13. Service availability
We aim to keep the Service available and reliable, but we do not guarantee that it will be uninterrupted or error free. Any service level commitments will be stated in a separate service level agreement or the Customer Agreement.
14. Disclaimers
Except as expressly stated in a Customer Agreement, the Service is provided “as is” and “as available,” without warranties of any kind, whether express, implied, or statutory, including any implied warranties of merchantability, fitness for a particular purpose, and noninfringement. We do not warrant that the Service will detect every event, prevent any incident, loss, injury, or damage, or meet your requirements.
15. Limitation of liability
To the maximum extent permitted by law, HousingShield will not be liable for any indirect, incidental, special, consequential, or punitive damages, or for any loss of profits, data, or goodwill, or for any personal injury, property damage, theft, or other loss arising from or relating to security events, in each case arising out of or relating to the Service, even if advised of the possibility of such damages. To the maximum extent permitted by law, HousingShield’s total liability arising out of or relating to the Service will not exceed the amount paid by the Customer for the Service in the twelve months before the event giving rise to the claim.
The limitations in this section do not apply to a party’s indemnification obligations, or to liability arising from a party’s fraud, gross negligence, or willful misconduct.
16. Indemnification
You agree to defend, indemnify, and hold harmless HousingShield from claims, damages, and expenses arising out of your use of the Service, your Customer Data, or your violation of these Terms or applicable law, except to the extent caused by HousingShield’s own misconduct.
17. Confidentiality
Each party may receive confidential information of the other. Each party agrees to protect the other’s confidential information and to use it only as needed to perform under these Terms or a Customer Agreement. Confidentiality may be addressed in more detail in a separate nondisclosure agreement.
18. Governing law
These Terms and any disputes arising out of or related to them shall be governed by and construed in accordance with the laws of the State of North Carolina, without regard to its conflict of law principles. Except for claims subject to arbitration as set forth in Section 19, the parties submit to the exclusive jurisdiction of the state and federal courts located in North Carolina.
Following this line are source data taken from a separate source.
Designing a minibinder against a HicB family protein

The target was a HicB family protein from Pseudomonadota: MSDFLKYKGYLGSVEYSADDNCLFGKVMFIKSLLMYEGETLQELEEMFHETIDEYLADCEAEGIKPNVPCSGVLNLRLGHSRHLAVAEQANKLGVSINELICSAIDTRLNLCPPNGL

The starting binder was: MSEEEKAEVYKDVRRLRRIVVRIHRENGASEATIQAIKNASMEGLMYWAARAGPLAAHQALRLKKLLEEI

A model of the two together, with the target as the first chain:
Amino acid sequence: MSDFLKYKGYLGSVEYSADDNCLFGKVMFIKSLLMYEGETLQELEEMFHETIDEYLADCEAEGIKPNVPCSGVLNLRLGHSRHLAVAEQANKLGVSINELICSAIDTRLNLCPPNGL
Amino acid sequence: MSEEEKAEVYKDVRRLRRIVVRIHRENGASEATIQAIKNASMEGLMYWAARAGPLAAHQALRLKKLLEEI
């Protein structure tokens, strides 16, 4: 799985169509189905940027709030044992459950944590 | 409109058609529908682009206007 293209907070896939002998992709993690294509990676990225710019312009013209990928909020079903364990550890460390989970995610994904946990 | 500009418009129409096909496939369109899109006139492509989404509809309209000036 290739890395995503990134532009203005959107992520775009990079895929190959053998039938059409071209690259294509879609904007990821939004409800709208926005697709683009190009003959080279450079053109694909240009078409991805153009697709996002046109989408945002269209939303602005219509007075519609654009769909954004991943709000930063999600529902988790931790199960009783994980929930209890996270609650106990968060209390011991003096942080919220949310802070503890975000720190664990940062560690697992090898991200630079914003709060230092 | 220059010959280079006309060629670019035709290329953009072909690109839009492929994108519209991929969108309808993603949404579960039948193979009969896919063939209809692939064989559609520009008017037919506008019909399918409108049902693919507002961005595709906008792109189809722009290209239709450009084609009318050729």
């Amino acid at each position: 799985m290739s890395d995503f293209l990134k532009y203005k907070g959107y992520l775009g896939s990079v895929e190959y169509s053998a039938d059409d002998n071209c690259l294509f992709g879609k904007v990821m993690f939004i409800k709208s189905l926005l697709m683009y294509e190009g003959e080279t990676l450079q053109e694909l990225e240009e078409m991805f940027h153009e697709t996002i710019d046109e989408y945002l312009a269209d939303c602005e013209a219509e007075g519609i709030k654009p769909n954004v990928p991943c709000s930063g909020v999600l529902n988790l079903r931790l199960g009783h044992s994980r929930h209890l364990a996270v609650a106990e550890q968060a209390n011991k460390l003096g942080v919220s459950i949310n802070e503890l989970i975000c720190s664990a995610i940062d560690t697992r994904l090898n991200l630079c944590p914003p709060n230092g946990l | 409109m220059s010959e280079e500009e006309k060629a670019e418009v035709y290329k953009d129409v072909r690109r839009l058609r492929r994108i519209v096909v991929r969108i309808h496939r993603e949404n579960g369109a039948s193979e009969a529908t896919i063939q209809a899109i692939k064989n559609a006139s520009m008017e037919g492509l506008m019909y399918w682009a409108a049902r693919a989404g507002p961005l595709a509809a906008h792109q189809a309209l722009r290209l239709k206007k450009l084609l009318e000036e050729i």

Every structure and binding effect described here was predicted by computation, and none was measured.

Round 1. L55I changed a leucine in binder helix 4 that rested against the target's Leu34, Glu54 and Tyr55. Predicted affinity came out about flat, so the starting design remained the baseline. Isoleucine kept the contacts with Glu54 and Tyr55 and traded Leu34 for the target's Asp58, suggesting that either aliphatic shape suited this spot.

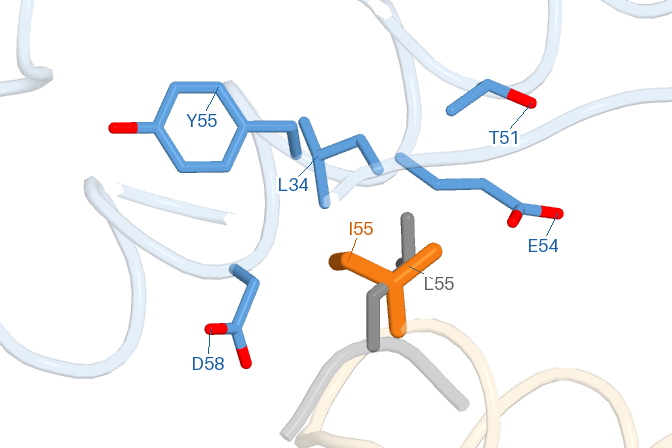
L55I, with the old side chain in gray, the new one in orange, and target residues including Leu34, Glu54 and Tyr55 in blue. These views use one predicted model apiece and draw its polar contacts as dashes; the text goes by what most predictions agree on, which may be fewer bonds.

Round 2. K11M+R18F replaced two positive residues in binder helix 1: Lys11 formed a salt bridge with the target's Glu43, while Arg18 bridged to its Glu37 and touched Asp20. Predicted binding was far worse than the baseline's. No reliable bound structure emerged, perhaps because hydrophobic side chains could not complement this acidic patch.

19. Dispute resolution and arbitration
Any dispute, claim, or controversy arising out of or relating to these Terms or the breach, termination, enforcement, interpretation, or validity thereof, including the determination of the scope or applicability of this agreement to arbitrate, shall be determined by arbitration in North Carolina before one arbitrator. The arbitration shall be administered by the American Arbitration Association (AAA) in accordance with its Commercial Arbitration Rules. Judgment on the award may be entered in any court having jurisdiction. This clause shall not preclude parties from seeking provisional remedies in aid of arbitration from a court of appropriate jurisdiction.
20. Changes to these Terms
We may update these Terms from time to time. When we do, we will revise the effective date below. Your continued use of the Service after an update means you accept the revised Terms.
21. General
These Terms, together with any Customer Agreement and the policies referenced here, are the entire agreement regarding the Service. If any provision is found unenforceable, the rest remains in effect. We may assign these Terms in connection with a merger, acquisition, or sale of assets. Neither party is liable for delays or failures caused by events beyond its reasonable control. Our failure to enforce a provision is not a waiver.